▸ **Record extracts**
┌────────
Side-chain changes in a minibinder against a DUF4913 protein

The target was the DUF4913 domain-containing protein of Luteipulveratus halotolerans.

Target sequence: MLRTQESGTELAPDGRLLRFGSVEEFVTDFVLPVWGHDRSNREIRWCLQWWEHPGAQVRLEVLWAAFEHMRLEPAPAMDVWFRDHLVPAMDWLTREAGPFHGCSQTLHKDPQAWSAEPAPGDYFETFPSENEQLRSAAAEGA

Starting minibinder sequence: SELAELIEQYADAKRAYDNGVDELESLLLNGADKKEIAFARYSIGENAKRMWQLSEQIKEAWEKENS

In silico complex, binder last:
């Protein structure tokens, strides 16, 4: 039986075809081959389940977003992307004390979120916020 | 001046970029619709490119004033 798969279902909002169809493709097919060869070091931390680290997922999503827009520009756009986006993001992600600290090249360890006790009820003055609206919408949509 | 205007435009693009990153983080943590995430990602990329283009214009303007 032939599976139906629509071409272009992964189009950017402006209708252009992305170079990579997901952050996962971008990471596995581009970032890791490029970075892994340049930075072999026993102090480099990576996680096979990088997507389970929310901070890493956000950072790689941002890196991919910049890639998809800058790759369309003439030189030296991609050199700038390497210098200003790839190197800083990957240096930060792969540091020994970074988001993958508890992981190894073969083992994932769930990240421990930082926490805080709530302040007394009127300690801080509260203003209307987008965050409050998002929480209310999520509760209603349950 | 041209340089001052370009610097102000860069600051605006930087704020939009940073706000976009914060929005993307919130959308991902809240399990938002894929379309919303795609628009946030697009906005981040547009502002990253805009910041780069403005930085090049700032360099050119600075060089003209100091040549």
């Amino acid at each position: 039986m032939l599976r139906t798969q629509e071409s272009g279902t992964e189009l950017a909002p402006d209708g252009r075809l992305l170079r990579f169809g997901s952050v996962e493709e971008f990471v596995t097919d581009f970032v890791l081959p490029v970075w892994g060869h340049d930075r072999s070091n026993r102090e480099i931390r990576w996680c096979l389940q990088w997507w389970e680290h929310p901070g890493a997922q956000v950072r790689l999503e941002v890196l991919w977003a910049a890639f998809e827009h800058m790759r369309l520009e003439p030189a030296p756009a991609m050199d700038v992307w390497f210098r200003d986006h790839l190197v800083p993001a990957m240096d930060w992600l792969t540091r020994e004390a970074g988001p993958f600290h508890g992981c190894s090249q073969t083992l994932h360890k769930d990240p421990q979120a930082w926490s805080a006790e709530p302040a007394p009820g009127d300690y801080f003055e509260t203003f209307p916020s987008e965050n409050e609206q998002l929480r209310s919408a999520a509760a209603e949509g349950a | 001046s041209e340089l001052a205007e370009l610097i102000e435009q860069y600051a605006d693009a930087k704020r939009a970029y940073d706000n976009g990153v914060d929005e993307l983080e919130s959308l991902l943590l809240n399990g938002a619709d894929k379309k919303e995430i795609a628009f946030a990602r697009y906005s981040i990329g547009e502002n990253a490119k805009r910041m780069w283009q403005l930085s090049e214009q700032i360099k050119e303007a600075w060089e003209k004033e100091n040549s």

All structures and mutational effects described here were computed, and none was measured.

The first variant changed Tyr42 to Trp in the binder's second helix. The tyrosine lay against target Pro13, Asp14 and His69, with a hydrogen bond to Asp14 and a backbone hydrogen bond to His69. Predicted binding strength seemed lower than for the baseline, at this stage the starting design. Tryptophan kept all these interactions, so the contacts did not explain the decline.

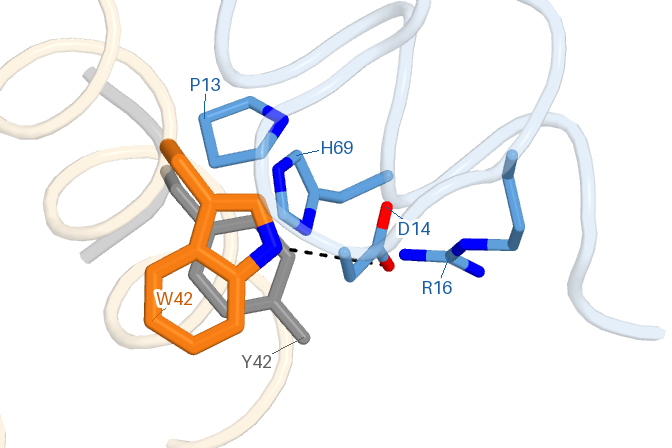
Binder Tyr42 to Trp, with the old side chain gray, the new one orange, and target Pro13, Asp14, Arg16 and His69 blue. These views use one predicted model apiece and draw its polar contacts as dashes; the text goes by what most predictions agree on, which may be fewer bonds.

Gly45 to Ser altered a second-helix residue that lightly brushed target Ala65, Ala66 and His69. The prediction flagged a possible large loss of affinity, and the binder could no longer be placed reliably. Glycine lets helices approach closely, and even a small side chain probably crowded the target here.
└────────
┌────────
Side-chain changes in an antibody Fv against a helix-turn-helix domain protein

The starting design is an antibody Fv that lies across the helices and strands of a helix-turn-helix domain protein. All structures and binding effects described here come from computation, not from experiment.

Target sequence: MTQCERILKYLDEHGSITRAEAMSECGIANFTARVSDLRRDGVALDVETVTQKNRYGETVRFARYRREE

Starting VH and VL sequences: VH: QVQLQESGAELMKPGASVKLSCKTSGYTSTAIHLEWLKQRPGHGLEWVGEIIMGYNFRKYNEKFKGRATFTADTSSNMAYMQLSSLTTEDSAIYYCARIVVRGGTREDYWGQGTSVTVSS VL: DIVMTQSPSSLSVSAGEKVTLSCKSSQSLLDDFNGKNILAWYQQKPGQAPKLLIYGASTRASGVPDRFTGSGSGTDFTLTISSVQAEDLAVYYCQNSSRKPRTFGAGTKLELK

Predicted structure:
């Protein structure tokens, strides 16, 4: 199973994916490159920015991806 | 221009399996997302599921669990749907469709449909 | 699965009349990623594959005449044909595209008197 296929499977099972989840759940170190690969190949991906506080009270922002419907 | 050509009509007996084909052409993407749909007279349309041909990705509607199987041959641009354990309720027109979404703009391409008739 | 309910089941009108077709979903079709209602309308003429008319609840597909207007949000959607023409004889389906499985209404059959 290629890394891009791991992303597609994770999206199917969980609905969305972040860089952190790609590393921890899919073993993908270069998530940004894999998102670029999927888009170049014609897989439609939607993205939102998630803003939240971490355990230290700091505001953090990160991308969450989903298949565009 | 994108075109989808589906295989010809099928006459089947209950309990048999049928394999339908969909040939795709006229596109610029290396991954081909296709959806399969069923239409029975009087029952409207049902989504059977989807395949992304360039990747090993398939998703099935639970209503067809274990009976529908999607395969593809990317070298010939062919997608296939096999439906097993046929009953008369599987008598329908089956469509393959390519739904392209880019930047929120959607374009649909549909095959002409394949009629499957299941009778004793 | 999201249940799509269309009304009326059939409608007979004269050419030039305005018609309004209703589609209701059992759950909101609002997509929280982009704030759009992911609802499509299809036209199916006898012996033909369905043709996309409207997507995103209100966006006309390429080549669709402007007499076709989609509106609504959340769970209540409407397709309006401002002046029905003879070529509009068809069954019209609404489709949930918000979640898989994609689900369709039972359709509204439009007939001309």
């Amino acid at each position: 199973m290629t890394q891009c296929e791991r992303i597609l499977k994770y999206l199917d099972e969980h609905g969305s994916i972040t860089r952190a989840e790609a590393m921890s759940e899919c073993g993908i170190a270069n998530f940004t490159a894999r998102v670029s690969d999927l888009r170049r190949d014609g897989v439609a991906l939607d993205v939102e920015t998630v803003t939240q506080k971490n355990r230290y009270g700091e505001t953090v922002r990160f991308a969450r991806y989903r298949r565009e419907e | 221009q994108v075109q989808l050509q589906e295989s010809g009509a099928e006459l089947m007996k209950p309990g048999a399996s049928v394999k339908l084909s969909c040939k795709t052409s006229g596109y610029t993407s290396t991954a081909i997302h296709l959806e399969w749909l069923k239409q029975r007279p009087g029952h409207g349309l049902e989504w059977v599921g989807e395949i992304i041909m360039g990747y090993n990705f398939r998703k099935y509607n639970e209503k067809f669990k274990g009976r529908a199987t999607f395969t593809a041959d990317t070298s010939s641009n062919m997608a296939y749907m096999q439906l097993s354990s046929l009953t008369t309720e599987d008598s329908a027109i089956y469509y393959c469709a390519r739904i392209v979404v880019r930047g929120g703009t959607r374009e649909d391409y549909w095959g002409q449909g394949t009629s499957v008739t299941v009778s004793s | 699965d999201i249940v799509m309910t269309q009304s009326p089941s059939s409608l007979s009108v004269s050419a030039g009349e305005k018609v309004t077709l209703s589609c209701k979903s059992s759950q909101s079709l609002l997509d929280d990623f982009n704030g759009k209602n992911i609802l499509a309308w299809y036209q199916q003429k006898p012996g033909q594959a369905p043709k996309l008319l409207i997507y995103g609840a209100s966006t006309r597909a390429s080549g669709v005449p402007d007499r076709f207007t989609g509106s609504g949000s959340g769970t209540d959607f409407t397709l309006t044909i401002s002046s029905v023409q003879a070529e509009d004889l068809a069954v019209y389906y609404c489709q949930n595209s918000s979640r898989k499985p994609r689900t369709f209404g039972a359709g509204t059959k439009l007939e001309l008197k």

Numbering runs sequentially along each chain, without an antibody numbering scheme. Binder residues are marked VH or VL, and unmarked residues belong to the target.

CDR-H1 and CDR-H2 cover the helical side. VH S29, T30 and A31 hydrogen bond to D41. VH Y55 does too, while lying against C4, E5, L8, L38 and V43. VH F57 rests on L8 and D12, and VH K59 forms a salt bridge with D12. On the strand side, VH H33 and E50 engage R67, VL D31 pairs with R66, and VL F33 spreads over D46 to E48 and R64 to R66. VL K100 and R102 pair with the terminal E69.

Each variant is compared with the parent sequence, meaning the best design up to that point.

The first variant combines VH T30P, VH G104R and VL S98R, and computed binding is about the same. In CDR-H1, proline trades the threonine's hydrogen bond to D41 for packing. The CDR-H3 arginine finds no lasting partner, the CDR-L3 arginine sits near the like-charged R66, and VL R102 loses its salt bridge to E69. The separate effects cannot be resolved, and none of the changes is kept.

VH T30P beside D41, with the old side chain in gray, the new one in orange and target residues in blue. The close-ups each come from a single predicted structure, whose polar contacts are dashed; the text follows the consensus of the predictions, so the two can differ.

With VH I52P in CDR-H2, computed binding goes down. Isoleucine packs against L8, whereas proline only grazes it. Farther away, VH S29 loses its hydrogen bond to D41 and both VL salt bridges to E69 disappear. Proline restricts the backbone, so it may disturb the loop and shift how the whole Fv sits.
└────────
▸ **What you are asked to do**
In the listing above, find the line containing "Side-chain changes in a minibinder" and the line containing "In silico complex, binder", then quote both, plus every line between them, exactly as written.

▸ **The answer**
Side-chain changes in a minibinder against a DUF4913 protein

The target was the DUF4913 domain-containing protein of Luteipulveratus halotolerans.

Target sequence: MLRTQESGTELAPDGRLLRFGSVEEFVTDFVLPVWGHDRSNREIRWCLQWWEHPGAQVRLEVLWAAFEHMRLEPAPAMDVWFRDHLVPAMDWLTREAGPFHGCSQTLHKDPQAWSAEPAPGDYFETFPSENEQLRSAAAEGA

Starting minibinder sequence: SELAELIEQYADAKRAYDNGVDELESLLLNGADKKEIAFARYSIGENAKRMWQLSEQIKEAWEKENS

In silico complex, binder last:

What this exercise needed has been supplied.